Do You Still Need a Trust? Why the Permanent $15 Million Estate Exemption Changes the Math

June 26, 2026 by Brandon Marcus Leave a Comment

Do You Still Need a Trust? Why the Permanent $15 Million Estate Exemption Changes the Math
The permanent $15 million estate exemption reduces federal tax pressure, but trusts still play a key role in control, protection, and long-term wealth planning – Shutterstock

The new permanent $15 million federal estate tax exemption means far fewer families will ever owe federal estate tax. In fact, experts estimate that only a tiny fraction of estates will be large enough to face the tax under the new law. But that doesn’t necessarily mean trusts have become obsolete. Estate planning attorneys say many families still benefit from trusts for reasons that have little to do with taxes.

According to analysis highlighted by Morgan Lewis, the updated exemption significantly expands the amount individuals can pass on before federal estate taxes apply. That shift forces a new question into focus: do trusts still play a necessary role, or have they become optional in some cases? The answer depends on far more than just the tax number.

What The New Exemption Means For Everyday Families

The permanent $15 million exemption changes how many families approach long-term financial planning. Many households that once hovered near taxable territory now find themselves safely below the federal threshold. That shift reduces the urgency that previously pushed people toward complex estate structures solely for tax avoidance. However, the change does not eliminate the need for planning, since wealth transfer involves more than taxes alone.

“There’s a common misperception that all trusts reduce tax liability,” says Fidelity Wealth Management Vice President Derek Thain. “There are many other reasons why a trust can make sense.” Those reasons often include deciding when heirs receive assets, protecting beneficiaries, avoiding probate, and creating a clearer plan for future generations.

Even with a higher exemption, financial decisions still require structure and intention. Estate planning now focuses more on clarity and protection rather than just minimizing tax exposure. That means wills, beneficiary designations, and legacy goals still play a central role.

An important note is that the new federal exemption doesn’t override state law. A dozen states and the District of Columbia still impose their own estate taxes, often with much lower exemption amounts. Someone who owes no federal estate tax could still face state-level taxes depending on where they live.

How The $15M Threshold Reshapes Estate Tax Exposure

Imagine a couple with a $2 million estate. They won’t owe federal estate tax under the new exemption, but they may still choose a revocable living trust to avoid probate, simplify the transfer of assets, and provide instructions if one spouse becomes incapacitated. In many states, a revocable living trust can help heirs avoid probate, a court-supervised process that can take months and become part of the public record.

The updated exemption creates a wider safety net for individuals and families with substantial assets. Fewer estates now face immediate federal tax concerns, which reduces pressure on middle and upper-middle wealth brackets. This shift allows more flexibility in how people design their financial legacy. Instead of reacting to tax thresholds, families can focus on long-term intentions and asset distribution strategies. Morgan Lewis highlights that this adjustment reflects a broader policy move toward simplifying estate tax exposure for many households.

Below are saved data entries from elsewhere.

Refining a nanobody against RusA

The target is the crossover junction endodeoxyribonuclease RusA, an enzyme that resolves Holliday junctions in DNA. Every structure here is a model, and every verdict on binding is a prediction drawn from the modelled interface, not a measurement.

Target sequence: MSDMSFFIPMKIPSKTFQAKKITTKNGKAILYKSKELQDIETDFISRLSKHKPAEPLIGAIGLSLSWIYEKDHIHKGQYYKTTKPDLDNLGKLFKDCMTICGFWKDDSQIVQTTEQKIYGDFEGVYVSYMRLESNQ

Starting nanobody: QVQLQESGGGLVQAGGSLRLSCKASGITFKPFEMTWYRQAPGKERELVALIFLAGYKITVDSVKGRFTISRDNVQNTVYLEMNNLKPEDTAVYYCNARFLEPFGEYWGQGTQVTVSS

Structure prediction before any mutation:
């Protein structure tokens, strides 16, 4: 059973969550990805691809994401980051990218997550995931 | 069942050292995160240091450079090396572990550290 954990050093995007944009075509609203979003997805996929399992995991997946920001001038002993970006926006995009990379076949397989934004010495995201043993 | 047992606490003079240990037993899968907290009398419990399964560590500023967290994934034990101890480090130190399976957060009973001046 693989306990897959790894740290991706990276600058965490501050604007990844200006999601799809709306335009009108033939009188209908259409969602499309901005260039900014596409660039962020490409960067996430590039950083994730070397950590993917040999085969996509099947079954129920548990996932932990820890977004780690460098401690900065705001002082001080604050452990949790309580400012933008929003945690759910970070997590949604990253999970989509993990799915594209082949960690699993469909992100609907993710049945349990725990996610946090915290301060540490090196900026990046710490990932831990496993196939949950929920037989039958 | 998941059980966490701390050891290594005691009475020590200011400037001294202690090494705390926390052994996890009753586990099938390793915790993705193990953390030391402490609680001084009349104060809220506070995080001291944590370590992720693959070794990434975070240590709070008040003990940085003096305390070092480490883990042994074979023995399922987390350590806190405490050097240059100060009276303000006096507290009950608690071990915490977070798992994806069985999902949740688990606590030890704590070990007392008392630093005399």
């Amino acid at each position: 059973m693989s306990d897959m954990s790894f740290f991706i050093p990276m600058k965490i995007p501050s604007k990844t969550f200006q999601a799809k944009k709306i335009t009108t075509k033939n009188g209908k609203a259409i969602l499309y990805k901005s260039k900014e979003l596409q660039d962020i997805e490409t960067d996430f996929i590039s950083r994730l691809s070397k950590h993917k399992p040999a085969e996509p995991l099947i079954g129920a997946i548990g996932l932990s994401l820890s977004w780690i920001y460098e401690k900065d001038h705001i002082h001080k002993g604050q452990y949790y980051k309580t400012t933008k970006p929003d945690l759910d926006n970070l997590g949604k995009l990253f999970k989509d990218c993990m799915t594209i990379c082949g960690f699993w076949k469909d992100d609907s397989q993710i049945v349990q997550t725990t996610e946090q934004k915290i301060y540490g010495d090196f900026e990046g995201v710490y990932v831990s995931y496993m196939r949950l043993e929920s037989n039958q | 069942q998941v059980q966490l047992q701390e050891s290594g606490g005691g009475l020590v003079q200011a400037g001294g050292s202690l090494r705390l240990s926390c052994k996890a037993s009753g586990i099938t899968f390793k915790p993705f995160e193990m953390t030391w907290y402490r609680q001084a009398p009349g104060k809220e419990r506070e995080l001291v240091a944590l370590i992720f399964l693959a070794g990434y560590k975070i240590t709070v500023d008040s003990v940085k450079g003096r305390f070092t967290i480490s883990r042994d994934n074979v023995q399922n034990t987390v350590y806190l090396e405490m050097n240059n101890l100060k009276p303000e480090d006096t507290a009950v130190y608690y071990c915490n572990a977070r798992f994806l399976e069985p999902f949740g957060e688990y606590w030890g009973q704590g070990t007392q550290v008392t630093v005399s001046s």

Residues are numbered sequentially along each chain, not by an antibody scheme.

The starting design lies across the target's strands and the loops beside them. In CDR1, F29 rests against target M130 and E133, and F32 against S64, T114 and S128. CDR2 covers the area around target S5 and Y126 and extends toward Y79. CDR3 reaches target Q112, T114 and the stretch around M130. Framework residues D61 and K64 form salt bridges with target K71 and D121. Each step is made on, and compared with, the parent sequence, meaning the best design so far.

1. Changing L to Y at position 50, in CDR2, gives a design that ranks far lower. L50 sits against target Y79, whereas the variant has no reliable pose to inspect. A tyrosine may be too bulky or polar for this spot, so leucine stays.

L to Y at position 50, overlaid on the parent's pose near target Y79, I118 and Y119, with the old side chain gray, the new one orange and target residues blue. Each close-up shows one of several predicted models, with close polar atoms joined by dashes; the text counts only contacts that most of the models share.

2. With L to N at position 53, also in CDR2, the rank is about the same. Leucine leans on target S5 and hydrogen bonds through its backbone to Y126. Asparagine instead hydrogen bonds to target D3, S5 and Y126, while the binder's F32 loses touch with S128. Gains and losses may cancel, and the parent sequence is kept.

Even so, estate tax exposure does not disappear entirely for higher-net-worth individuals. Those with assets above the exemption still need to plan carefully to avoid unnecessary tax burdens. The exemption also does not account for state-level estate taxes, which can vary widely and still create obligations. As a result, the federal change simplifies one layer but does not eliminate complexity across the board.

Another common mistake is assuming an old trust should automatically be dissolved. Estate attorneys generally recommend reviewing existing estate plans rather than abandoning them. A trust created years ago may still provide valuable protections even if its original tax purpose has changed.

The Continued Role Of Trusts In Modern Estate Planning

Trusts still matter even in a world with a higher exemption, but their purpose has evolved. Instead of acting primarily as tax shields, trusts now serve as tools for control, privacy, and structured distribution.

Additionally, trusts can still be valuable in situations involving:

  • avoiding probate
  • blended families
  • minor children
  • adult children who struggle with money
  • special-needs beneficiaries
  • keeping financial affairs private
  • incapacity planning

They can also protect assets from mismanagement or unintended financial consequences after the original owner passes away. The role of trusts has not diminished, but it has become more nuanced and personalized.

Situations Where Trusts Provide Protection Beyond Taxes

Certain life situations still make trusts highly valuable, even without tax pressure. Families with blended structures often rely on trusts to ensure fairness and clarity in inheritance decisions. Trusts also support individuals who want to protect beneficiaries from creditors or legal disputes. These protections go far beyond simple tax planning and focus on real-world risks.

Another key use involves controlling the timing of inheritance. Some families prefer to distribute assets gradually instead of providing lump sums at a single point in time. This structure can help beneficiaries build financial stability over time rather than face sudden wealth management challenges. Trusts continue to serve as flexible tools for shaping outcomes across generations.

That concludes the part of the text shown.